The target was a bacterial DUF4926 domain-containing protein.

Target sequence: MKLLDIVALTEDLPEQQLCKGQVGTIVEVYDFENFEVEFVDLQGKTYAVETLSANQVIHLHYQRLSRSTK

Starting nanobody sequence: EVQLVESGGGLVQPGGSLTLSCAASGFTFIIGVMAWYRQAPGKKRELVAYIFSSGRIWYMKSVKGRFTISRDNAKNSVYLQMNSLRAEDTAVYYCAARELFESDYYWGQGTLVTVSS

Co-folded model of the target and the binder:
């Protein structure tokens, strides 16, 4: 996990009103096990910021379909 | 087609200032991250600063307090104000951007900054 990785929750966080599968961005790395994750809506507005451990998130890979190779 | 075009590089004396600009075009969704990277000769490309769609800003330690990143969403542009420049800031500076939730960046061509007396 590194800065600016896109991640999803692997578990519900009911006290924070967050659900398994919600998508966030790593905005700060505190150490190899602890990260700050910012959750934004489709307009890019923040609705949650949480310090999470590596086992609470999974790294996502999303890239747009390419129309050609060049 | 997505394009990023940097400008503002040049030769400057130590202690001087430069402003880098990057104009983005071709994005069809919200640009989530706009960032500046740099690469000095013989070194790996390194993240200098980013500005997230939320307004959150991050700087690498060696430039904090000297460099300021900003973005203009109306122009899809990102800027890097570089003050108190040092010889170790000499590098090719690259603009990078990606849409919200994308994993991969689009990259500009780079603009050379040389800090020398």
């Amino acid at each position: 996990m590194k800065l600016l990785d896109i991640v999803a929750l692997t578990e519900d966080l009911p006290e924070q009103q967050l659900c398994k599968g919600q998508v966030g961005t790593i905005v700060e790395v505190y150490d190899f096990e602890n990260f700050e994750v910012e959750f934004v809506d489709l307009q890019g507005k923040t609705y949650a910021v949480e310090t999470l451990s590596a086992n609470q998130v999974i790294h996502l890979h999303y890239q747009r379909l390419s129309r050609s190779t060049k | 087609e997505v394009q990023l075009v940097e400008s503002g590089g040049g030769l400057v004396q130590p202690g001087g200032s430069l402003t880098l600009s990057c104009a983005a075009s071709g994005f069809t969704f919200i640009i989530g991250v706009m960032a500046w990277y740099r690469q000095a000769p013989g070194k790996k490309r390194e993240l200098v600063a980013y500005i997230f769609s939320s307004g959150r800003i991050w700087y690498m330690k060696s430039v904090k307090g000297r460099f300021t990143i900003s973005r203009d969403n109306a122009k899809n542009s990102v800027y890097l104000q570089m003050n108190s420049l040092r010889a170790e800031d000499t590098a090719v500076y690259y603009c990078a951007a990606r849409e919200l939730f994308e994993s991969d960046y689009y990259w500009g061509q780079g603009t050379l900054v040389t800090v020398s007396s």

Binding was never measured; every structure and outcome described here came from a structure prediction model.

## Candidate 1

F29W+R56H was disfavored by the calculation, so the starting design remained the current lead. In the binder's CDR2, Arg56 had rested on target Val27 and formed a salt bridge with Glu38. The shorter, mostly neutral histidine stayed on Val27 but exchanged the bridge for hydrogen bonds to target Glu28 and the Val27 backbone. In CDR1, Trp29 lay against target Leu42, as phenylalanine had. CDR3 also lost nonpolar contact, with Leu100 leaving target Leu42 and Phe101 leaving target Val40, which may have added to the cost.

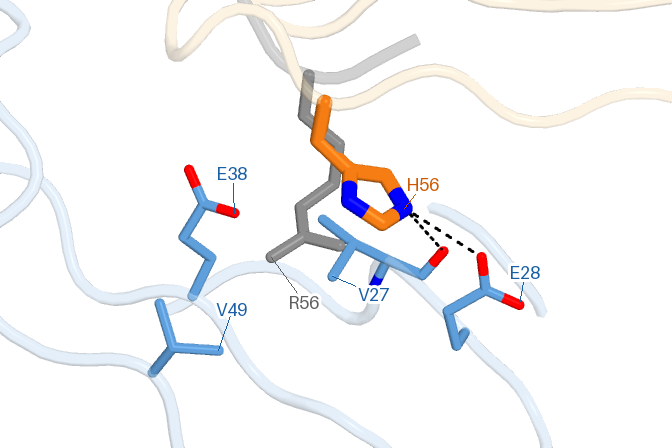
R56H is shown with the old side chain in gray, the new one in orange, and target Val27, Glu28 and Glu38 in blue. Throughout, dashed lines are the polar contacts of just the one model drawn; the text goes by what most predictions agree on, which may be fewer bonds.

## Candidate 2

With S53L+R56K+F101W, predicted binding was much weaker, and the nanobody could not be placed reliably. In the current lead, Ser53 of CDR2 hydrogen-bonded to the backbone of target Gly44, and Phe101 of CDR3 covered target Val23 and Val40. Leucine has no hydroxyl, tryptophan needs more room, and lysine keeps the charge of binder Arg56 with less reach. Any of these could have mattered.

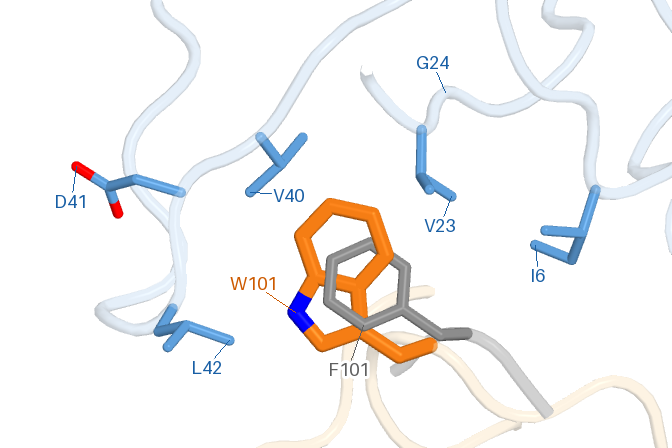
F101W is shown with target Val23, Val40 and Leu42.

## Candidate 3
——————
■ **WHAT NEEDS TO BE DONE**
Please repeat, exactly and with nothing else, the lines from the one containing "With S53L+R56K+F101W, predicted" to the last line of the entries, both included, excluding any pictures.

■ **EXERCISE RESPONSE**
With S53L+R56K+F101W, predicted binding was much weaker, and the nanobody could not be placed reliably. In the current lead, Ser53 of CDR2 hydrogen-bonded to the backbone of target Gly44, and Phe101 of CDR3 covered target Val23 and Val40. Leucine has no hydroxyl, tryptophan needs more room, and lysine keeps the charge of binder Arg56 with less reach. Any of these could have mattered.

F101W is shown with target Val23, Val40 and Leu42.

## Candidate 3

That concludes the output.